■ Assignment: Print them exactly: the lines from the beginning of the entries below through the line that contains "In predicted binding, Glu52Asp", and only those, with the pictures left out.
:::::
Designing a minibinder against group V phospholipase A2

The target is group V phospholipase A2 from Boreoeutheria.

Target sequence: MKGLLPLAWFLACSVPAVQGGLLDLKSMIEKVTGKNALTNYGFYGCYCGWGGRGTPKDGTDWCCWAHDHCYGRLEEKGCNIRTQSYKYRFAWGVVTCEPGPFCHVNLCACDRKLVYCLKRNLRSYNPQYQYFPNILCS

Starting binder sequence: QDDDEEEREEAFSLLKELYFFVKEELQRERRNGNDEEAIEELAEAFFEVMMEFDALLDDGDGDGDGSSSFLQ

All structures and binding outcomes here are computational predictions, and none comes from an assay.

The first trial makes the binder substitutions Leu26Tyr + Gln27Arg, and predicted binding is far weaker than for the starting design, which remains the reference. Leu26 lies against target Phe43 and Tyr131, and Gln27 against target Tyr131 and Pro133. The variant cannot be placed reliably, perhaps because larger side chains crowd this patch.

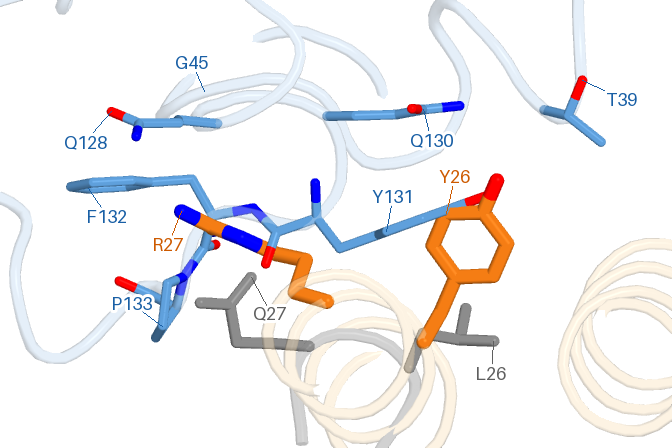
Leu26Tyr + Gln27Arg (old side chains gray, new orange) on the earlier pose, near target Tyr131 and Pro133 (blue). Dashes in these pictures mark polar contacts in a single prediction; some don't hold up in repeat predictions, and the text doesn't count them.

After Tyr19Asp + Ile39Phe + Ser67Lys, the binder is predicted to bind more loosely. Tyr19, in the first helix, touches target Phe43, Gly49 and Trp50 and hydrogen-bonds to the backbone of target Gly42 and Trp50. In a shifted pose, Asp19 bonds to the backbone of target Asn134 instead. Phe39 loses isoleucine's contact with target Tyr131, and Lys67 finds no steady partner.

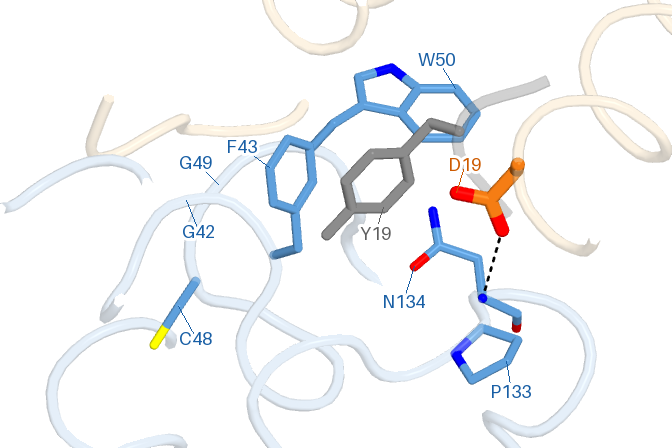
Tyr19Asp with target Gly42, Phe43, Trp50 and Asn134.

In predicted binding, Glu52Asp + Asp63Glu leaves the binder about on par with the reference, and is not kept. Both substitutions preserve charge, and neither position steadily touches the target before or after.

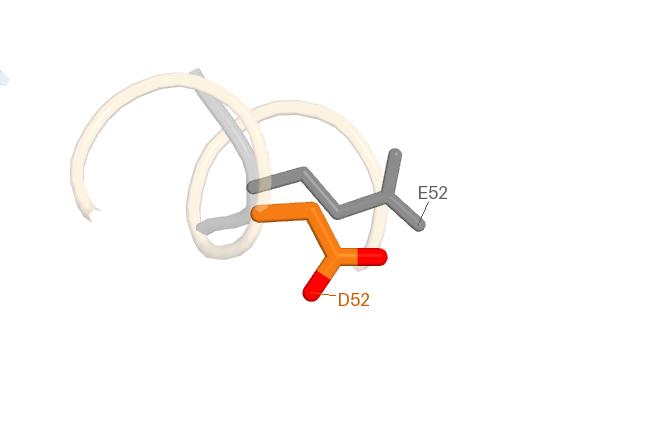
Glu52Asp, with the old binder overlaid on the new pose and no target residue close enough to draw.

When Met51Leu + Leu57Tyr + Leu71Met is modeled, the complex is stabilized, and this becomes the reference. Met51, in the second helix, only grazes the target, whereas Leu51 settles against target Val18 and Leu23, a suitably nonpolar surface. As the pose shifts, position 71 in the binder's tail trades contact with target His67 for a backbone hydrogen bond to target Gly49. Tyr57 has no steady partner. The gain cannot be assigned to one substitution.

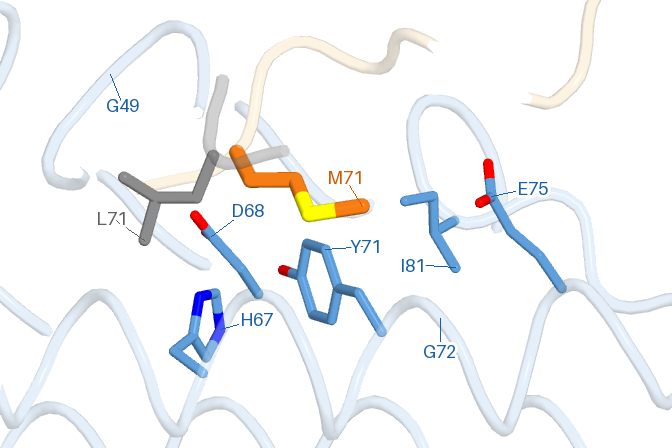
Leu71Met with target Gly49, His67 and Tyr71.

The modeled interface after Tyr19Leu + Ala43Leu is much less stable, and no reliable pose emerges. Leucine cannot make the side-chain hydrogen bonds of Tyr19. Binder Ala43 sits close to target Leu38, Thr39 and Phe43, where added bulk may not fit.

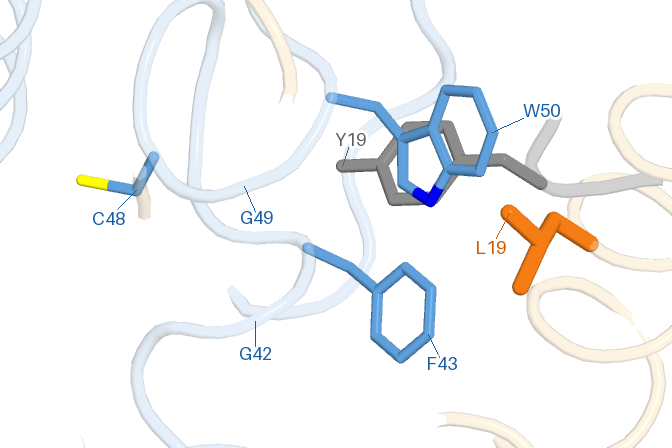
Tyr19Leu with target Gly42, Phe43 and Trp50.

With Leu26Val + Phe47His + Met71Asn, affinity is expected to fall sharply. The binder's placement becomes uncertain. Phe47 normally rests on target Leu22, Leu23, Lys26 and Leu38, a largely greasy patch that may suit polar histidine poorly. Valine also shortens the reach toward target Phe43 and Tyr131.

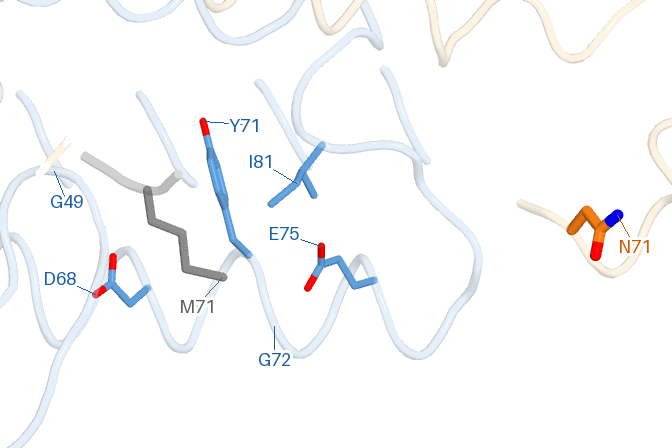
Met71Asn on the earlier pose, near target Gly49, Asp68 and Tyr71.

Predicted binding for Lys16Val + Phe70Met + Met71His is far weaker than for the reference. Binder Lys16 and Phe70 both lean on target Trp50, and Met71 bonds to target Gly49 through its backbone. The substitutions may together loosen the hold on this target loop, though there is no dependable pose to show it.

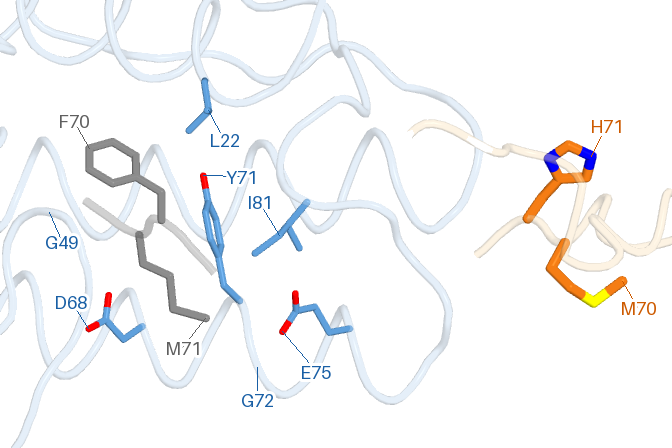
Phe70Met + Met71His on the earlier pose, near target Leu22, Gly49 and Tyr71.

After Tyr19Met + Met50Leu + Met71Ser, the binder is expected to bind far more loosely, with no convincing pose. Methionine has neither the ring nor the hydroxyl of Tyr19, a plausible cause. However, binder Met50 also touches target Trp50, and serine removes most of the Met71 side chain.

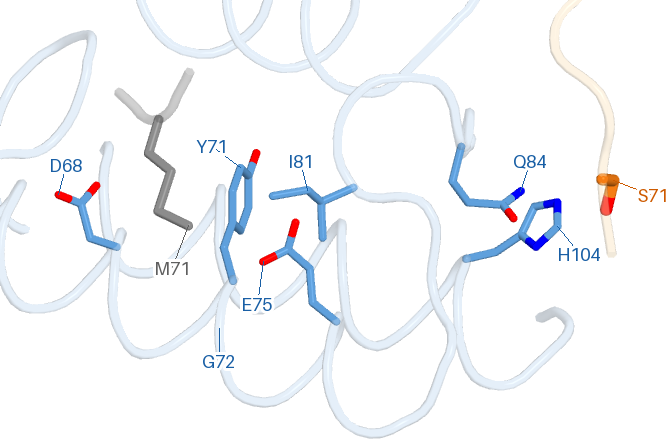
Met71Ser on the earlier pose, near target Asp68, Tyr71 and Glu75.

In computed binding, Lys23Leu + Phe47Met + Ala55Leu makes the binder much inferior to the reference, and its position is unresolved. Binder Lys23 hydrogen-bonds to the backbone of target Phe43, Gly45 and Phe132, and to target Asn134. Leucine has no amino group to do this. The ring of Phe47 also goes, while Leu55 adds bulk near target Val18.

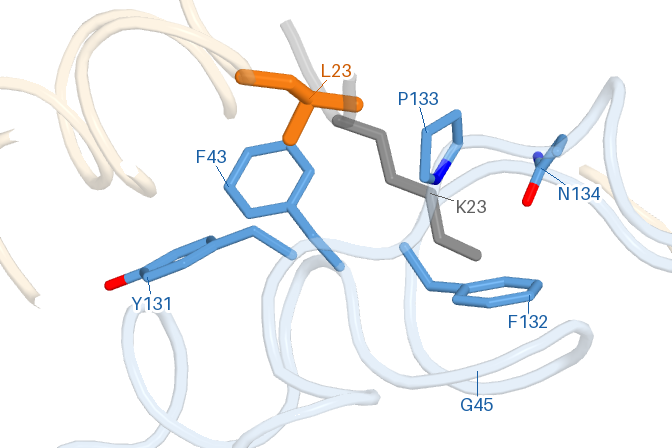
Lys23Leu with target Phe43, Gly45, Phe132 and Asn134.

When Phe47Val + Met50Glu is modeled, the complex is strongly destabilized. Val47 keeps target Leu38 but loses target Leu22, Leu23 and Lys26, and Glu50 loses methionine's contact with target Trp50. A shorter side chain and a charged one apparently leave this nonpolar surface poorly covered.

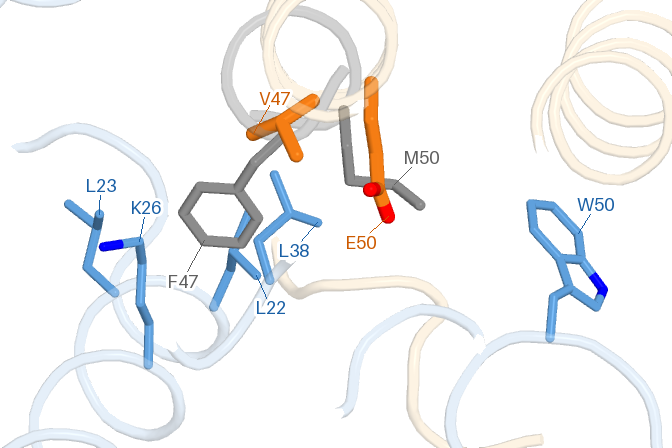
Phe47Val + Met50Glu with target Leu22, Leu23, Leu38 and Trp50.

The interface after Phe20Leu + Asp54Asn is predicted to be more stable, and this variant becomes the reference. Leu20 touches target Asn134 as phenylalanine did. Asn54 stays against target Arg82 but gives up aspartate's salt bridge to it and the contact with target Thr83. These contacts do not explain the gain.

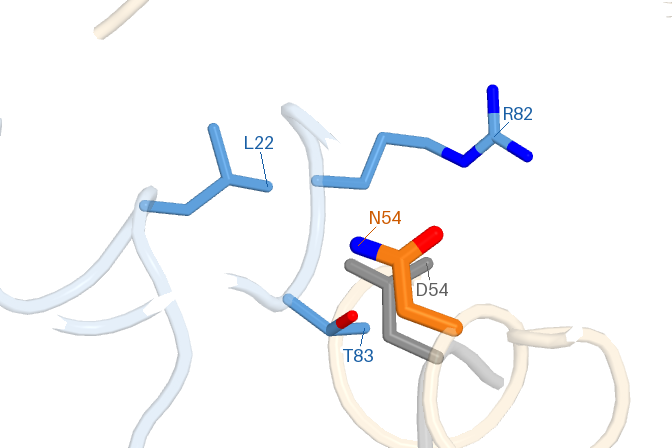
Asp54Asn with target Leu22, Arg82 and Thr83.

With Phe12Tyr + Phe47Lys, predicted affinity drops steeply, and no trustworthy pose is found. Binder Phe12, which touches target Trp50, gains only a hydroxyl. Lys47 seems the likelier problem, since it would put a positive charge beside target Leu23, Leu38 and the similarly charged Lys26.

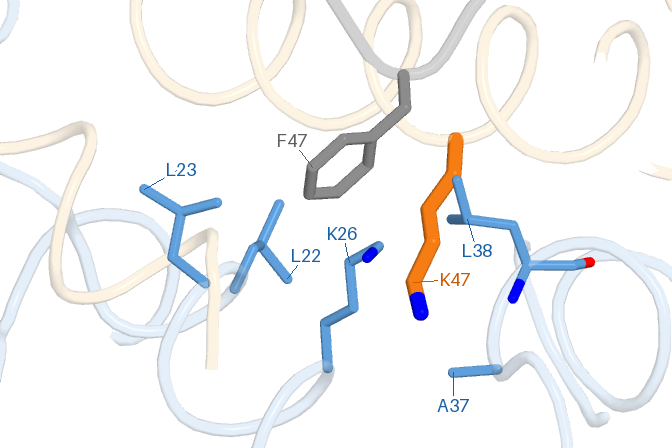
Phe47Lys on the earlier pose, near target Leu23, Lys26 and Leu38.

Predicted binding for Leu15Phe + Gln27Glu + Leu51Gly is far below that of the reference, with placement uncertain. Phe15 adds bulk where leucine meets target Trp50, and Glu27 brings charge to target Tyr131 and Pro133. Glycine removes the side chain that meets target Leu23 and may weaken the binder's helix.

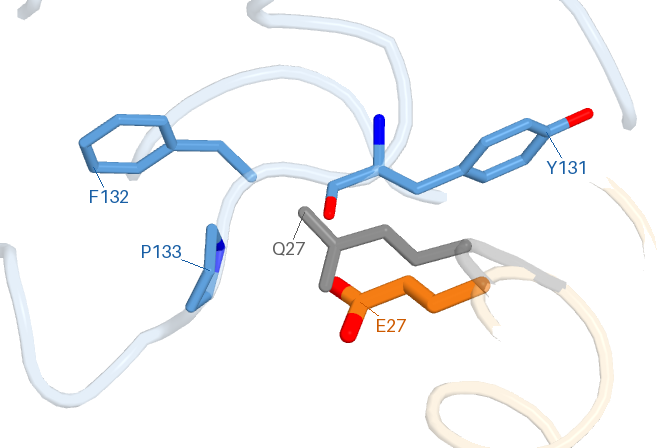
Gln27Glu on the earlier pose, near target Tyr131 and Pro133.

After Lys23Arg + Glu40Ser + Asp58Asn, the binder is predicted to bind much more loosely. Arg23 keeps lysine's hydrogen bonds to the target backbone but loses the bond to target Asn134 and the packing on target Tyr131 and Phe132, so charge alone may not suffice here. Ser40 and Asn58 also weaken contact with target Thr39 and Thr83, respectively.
:::::
■ Answer for this exercise:
Designing a minibinder against group V phospholipase A2

The target is group V phospholipase A2 from Boreoeutheria.

Target sequence: MKGLLPLAWFLACSVPAVQGGLLDLKSMIEKVTGKNALTNYGFYGCYCGWGGRGTPKDGTDWCCWAHDHCYGRLEEKGCNIRTQSYKYRFAWGVVTCEPGPFCHVNLCACDRKLVYCLKRNLRSYNPQYQYFPNILCS

Starting binder sequence: QDDDEEEREEAFSLLKELYFFVKEELQRERRNGNDEEAIEELAEAFFEVMMEFDALLDDGDGDGDGSSSFLQ

All structures and binding outcomes here are computational predictions, and none comes from an assay.

The first trial makes the binder substitutions Leu26Tyr + Gln27Arg, and predicted binding is far weaker than for the starting design, which remains the reference. Leu26 lies against target Phe43 and Tyr131, and Gln27 against target Tyr131 and Pro133. The variant cannot be placed reliably, perhaps because larger side chains crowd this patch.

Leu26Tyr + Gln27Arg (old side chains gray, new orange) on the earlier pose, near target Tyr131 and Pro133 (blue). Dashes in these pictures mark polar contacts in a single prediction; some don't hold up in repeat predictions, and the text doesn't count them.

After Tyr19Asp + Ile39Phe + Ser67Lys, the binder is predicted to bind more loosely. Tyr19, in the first helix, touches target Phe43, Gly49 and Trp50 and hydrogen-bonds to the backbone of target Gly42 and Trp50. In a shifted pose, Asp19 bonds to the backbone of target Asn134 instead. Phe39 loses isoleucine's contact with target Tyr131, and Lys67 finds no steady partner.

Tyr19Asp with target Gly42, Phe43, Trp50 and Asn134.

In predicted binding, Glu52Asp + Asp63Glu leaves the binder about on par with the reference, and is not kept. Both substitutions preserve charge, and neither position steadily touches the target before or after.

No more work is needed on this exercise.